Purpose: To report the authors' initial experience in treating patients with wide-neck aneurysms with assistance from a recently developed neck-bridge device (TriSpan; Target Therapeutics/Boston Scientific, Fremont, Calif).
Materials and methods: Twenty-five patients were examined. Aneurysms were most frequently at the basilar bifurcation (n = 19). Sixteen aneurysms were treated electively: six aneurysms that recurred after coil-only embolization and 10 nontreated aneurysms (including four that had failed coil-only embolization). Nine aneurysms were treated acutely following subarachnoid hemorrhage. All lesions except one had a wide neck. A dual-catheter technique was used in 23 patients. Immediate angiographic results, technical incidents, and complications were recorded. Follow-up angiography was performed in 16 patients. Clinical follow-up ranged from 1 to 12 months.

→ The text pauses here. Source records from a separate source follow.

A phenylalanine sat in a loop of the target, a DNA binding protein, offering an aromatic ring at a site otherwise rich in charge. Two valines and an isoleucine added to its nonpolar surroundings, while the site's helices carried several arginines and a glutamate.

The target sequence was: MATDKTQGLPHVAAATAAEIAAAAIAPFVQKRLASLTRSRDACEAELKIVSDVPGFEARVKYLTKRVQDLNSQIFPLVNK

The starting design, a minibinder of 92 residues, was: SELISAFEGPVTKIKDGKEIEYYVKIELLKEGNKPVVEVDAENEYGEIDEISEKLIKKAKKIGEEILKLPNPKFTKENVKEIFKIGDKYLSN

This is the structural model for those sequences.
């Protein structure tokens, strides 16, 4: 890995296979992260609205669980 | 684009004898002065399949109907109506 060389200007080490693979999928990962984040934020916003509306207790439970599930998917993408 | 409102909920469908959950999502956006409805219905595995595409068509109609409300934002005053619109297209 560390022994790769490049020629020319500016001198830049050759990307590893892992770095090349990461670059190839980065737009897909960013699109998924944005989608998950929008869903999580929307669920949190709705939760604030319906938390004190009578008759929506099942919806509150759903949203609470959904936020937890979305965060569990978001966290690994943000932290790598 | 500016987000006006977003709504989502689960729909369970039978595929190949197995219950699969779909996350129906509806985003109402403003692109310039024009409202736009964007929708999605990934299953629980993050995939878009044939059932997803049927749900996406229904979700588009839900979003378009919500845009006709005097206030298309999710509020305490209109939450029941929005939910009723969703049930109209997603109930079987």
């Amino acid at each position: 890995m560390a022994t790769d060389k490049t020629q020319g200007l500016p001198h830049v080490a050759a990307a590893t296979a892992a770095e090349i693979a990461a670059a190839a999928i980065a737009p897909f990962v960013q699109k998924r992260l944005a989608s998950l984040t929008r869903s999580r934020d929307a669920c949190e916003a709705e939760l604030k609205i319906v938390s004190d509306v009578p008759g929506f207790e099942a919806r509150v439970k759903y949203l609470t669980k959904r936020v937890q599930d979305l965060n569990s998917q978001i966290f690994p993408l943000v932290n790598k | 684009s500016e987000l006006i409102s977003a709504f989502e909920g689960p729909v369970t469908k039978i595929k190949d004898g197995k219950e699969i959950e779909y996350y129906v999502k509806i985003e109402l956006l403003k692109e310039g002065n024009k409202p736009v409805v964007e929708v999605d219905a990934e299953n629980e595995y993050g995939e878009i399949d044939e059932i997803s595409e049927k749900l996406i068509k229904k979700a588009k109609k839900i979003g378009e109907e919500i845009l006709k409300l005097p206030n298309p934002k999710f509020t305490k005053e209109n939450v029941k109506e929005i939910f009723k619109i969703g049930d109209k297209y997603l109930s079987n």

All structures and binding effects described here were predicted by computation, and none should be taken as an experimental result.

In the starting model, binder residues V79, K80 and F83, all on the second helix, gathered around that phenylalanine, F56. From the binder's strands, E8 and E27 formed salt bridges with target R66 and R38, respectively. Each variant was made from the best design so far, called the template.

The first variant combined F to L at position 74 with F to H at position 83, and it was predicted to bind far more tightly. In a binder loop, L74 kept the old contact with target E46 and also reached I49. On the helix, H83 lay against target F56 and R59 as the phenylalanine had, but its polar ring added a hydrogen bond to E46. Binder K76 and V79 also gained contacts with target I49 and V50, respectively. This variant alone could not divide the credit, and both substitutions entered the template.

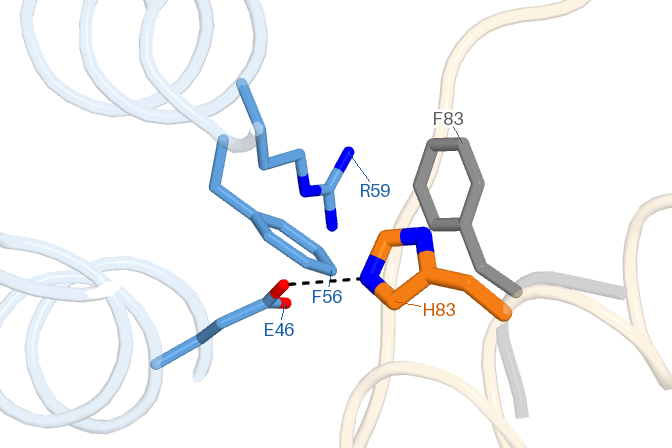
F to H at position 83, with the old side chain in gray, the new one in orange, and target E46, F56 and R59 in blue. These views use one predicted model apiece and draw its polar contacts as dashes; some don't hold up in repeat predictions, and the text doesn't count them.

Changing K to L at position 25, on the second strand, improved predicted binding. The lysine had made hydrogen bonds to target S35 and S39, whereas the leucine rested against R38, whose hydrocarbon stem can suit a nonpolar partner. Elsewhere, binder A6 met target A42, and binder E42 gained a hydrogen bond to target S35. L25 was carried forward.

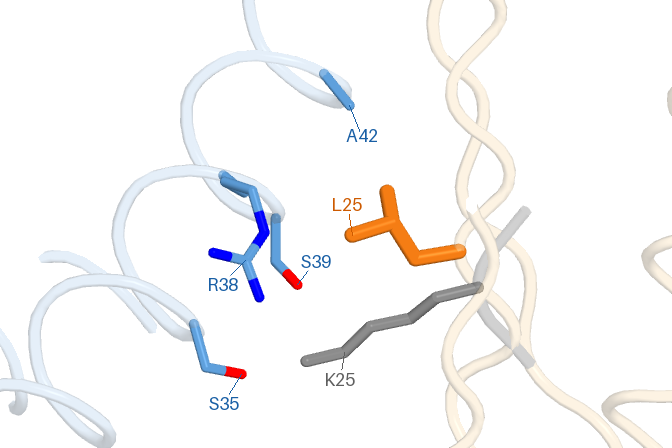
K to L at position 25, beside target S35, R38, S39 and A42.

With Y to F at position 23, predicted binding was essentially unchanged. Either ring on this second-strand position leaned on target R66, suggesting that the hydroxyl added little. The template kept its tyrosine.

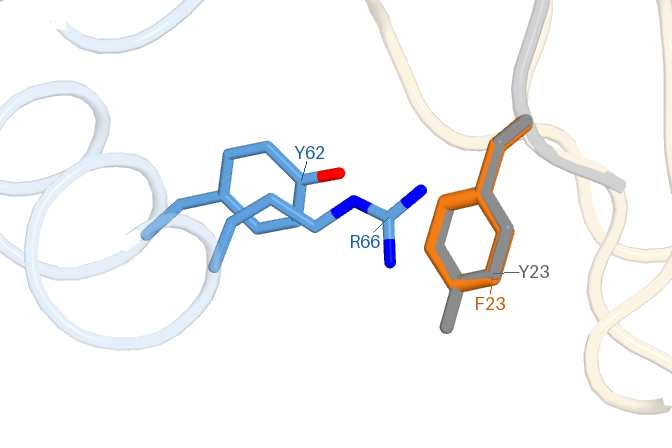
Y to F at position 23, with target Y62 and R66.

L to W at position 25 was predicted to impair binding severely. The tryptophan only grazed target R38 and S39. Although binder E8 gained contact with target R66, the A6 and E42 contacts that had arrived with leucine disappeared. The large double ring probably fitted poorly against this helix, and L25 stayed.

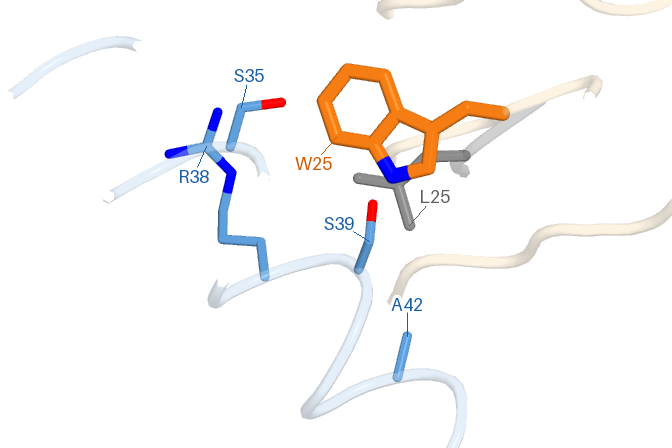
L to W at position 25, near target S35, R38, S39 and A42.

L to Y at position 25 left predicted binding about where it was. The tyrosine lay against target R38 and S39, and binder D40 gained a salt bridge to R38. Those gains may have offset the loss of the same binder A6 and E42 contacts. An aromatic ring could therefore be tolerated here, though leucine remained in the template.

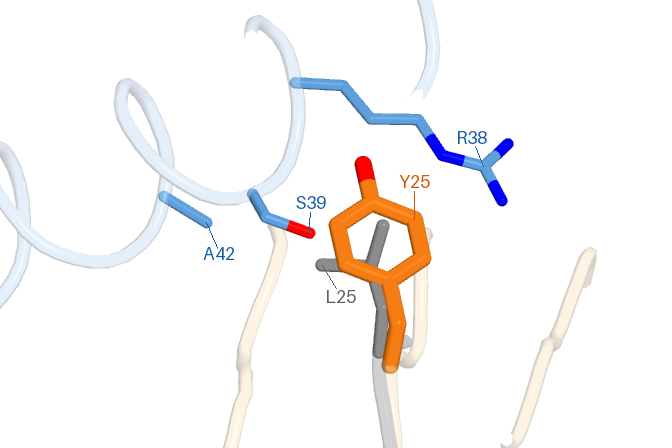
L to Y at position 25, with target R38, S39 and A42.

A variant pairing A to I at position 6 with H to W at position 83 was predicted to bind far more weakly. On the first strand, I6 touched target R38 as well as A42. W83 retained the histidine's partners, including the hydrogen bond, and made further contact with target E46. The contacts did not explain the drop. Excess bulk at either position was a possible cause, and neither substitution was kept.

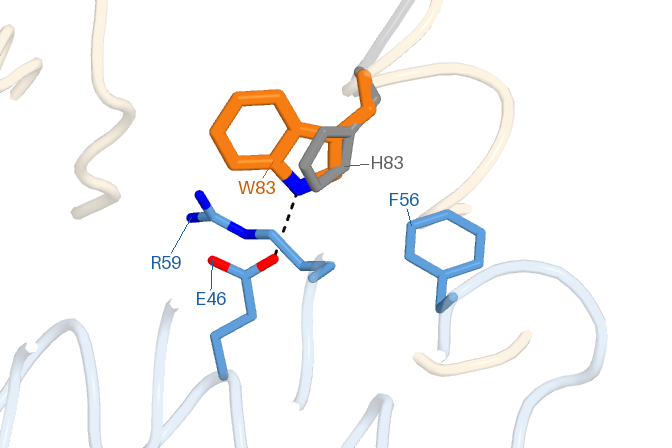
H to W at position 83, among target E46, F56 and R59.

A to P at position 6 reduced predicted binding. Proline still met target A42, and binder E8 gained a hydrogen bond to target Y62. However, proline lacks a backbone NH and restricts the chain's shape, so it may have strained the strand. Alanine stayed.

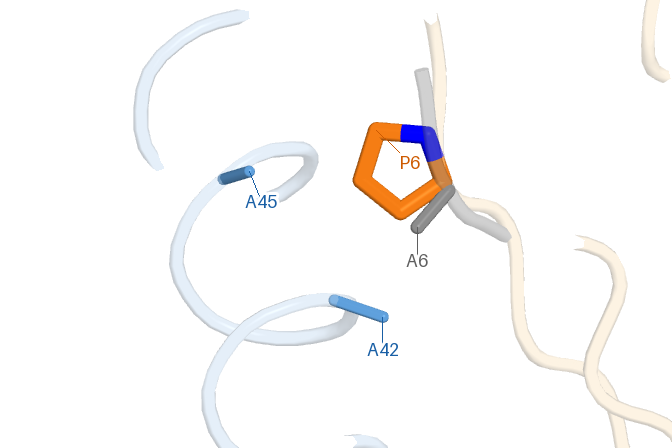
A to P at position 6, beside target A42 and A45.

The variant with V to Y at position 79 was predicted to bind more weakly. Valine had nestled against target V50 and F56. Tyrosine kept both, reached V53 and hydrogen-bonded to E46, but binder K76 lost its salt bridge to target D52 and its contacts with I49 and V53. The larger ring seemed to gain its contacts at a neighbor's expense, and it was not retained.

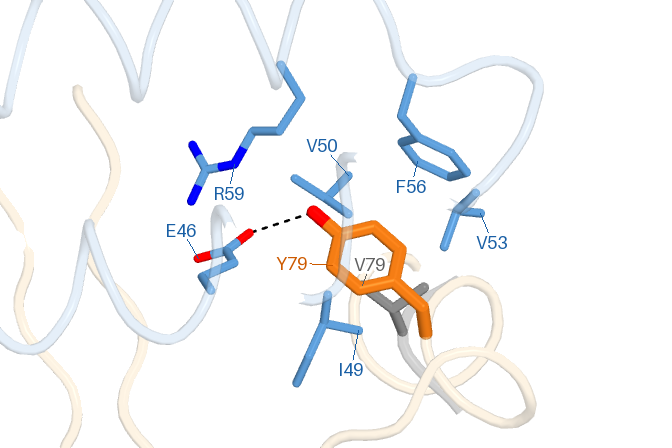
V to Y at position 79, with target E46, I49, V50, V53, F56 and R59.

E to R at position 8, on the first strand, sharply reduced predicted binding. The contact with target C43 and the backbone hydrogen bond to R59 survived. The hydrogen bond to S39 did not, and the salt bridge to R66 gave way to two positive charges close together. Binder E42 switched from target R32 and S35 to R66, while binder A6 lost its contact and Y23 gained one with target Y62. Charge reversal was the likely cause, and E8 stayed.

Results: Neck-bridge device-assisted coil packing was successfully performed in 23 lesions, with complete obliteration in three, residual necks in 13, and a minimal residual sac in seven patients. Parent vessel protection failed, with coil protrusion and arterial occlusion, in one of these patients. Other complications that were not directly related to use of the neck-bridge device included retroperitoneal hematoma, rebleeding, coil perforation, and transient embolic arterial occlusion. One patient died of vasospasm and heart failure. Follow-up angiography revealed complete obliteration in four, a residual neck in one, a persistent residual sac in four, and recurrent aneurysm in seven patients. One patient had a small occipital infarction 5 weeks after treatment.
Conclusion: The described neck-bridge device is useful for assisting coil embolization of wide-neck bifurcation aneurysms.